* _TASK DETAILS_: For each line of the listing that contains "family", make a copy and return it.

* _RECORDS SHOWN_:
----------------
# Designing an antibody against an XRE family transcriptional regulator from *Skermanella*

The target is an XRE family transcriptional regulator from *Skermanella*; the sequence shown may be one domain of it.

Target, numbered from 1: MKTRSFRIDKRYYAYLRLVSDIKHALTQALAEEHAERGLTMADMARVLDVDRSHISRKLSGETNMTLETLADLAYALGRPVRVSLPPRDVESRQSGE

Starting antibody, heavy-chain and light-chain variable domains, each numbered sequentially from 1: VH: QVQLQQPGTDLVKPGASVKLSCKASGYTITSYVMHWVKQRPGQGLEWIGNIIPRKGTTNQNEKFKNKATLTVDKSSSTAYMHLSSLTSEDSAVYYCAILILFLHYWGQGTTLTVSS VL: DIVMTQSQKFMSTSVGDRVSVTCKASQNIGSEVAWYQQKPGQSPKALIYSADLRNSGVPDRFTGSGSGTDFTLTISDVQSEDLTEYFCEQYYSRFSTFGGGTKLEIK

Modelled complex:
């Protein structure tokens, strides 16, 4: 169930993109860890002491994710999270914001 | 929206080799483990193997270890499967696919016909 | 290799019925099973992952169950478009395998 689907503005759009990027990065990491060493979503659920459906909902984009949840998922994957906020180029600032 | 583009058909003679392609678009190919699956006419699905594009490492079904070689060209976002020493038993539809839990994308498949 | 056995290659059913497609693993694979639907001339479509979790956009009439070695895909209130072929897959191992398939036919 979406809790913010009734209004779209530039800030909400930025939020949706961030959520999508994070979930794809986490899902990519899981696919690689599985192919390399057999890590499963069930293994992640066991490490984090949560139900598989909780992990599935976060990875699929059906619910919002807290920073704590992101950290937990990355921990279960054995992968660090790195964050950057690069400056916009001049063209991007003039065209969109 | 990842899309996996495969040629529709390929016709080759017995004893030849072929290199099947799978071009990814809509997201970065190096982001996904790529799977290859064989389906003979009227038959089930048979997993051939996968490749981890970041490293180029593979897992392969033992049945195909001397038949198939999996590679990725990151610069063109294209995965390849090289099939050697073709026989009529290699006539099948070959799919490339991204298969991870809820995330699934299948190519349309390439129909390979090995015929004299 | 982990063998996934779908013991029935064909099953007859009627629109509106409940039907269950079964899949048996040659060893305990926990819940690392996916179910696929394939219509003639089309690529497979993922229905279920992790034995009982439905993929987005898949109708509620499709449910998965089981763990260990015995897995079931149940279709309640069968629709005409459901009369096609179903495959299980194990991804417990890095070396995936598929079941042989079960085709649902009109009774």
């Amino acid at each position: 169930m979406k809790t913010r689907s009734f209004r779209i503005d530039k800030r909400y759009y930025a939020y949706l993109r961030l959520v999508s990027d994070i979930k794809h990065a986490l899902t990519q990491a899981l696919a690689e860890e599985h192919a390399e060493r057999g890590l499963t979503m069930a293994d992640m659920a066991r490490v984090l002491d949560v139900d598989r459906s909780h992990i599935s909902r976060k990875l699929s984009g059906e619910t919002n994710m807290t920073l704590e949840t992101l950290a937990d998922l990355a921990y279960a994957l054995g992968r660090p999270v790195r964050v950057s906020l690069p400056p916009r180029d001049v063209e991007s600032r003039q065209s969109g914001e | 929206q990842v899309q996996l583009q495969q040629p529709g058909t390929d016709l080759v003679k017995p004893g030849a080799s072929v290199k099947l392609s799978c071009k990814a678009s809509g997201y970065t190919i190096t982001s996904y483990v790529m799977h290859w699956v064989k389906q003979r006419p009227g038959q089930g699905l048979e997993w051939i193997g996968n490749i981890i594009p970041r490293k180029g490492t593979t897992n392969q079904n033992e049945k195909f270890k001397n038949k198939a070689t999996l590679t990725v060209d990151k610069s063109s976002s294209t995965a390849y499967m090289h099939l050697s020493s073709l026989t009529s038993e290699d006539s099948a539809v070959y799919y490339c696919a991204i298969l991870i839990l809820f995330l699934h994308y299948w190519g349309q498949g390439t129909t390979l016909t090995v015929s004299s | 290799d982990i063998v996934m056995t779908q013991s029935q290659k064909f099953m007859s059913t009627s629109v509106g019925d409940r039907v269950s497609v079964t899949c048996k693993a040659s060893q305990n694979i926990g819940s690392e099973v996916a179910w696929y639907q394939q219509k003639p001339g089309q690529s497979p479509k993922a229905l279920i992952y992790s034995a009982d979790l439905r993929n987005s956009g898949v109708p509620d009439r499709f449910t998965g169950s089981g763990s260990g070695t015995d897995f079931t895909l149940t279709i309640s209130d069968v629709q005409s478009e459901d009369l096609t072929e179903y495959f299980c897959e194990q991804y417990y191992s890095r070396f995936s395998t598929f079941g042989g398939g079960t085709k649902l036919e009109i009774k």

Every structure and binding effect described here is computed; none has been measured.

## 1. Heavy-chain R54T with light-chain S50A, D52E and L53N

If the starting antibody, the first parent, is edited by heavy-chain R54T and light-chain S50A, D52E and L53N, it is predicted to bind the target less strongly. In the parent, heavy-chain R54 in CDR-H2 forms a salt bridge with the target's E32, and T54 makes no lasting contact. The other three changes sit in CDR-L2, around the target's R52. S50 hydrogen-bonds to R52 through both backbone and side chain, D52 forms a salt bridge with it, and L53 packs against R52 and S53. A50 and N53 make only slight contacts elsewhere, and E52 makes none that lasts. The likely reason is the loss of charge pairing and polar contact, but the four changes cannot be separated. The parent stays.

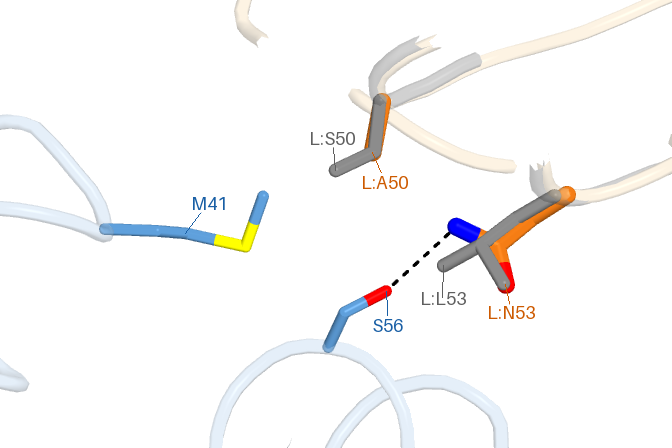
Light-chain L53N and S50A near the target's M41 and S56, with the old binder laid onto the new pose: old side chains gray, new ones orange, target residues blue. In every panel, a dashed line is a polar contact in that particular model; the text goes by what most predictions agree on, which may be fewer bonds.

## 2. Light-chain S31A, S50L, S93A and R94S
----------------
* _TASK ANSWER_:
# Designing an antibody against an XRE family transcriptional regulator from *Skermanella*
The target is an XRE family transcriptional regulator from *Skermanella*; the sequence shown may be one domain of it.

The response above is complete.